--- Material for this task Enclosed Below ---

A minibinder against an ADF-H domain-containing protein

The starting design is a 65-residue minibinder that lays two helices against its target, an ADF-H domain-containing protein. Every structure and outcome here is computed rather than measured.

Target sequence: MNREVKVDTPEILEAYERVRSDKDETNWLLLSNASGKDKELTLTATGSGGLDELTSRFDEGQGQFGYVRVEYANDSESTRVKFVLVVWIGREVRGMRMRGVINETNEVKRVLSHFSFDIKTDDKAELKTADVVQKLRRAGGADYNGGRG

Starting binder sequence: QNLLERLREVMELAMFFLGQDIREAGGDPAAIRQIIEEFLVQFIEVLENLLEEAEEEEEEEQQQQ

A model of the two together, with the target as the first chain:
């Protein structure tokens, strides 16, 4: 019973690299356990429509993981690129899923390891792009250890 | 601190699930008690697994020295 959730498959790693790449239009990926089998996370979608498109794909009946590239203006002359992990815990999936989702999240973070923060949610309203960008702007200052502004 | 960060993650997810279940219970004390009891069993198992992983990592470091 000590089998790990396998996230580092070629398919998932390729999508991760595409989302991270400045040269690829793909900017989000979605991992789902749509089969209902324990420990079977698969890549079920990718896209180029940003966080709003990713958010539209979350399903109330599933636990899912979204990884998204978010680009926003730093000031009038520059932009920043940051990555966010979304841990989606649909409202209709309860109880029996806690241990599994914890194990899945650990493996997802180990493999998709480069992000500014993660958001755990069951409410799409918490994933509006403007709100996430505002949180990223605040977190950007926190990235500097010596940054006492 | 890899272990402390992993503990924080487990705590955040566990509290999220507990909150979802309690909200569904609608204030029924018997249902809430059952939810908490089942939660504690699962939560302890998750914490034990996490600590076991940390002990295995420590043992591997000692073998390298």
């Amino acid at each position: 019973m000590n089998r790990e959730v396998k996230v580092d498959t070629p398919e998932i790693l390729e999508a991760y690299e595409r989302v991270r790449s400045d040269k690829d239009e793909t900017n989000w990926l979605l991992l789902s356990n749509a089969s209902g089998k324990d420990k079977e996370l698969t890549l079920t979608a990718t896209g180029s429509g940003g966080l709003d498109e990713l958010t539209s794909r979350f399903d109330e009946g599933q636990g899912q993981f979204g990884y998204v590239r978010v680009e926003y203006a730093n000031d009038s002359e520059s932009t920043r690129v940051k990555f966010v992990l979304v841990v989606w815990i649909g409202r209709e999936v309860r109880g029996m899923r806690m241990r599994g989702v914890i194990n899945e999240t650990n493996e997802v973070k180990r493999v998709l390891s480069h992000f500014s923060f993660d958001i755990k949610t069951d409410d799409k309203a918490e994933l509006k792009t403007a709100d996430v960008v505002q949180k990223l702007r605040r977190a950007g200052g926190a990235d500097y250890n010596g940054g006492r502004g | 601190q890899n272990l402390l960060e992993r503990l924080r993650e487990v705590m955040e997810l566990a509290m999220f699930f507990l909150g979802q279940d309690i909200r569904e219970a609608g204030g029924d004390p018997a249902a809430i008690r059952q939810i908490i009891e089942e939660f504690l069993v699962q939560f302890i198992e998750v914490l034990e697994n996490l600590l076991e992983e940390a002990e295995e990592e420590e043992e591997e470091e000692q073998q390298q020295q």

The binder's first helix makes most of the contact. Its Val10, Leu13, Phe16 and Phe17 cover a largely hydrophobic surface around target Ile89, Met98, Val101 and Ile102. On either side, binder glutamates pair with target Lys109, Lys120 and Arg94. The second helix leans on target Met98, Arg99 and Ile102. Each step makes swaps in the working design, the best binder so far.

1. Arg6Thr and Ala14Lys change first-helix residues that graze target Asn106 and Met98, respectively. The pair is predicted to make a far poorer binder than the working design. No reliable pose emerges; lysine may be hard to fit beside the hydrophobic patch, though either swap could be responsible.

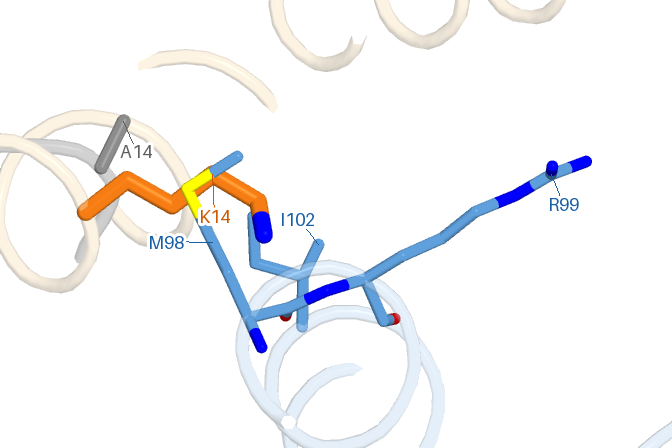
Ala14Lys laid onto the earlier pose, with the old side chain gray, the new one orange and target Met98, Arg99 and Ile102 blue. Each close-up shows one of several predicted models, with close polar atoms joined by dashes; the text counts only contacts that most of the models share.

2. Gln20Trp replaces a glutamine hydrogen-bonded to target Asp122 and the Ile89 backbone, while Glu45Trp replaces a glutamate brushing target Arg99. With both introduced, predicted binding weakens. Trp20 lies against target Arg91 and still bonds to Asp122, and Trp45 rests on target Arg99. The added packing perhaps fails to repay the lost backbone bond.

--- End of Enclosed Material for this task ---

#### Problem to solve:
After identifying the lines above that contain "containing", copy each one.

#### Written response:
A minibinder against an ADF-H domain-containing protein
The starting design is a 65-residue minibinder that lays two helices against its target, an ADF-H domain-containing protein. Every structure and outcome here is computed rather than measured.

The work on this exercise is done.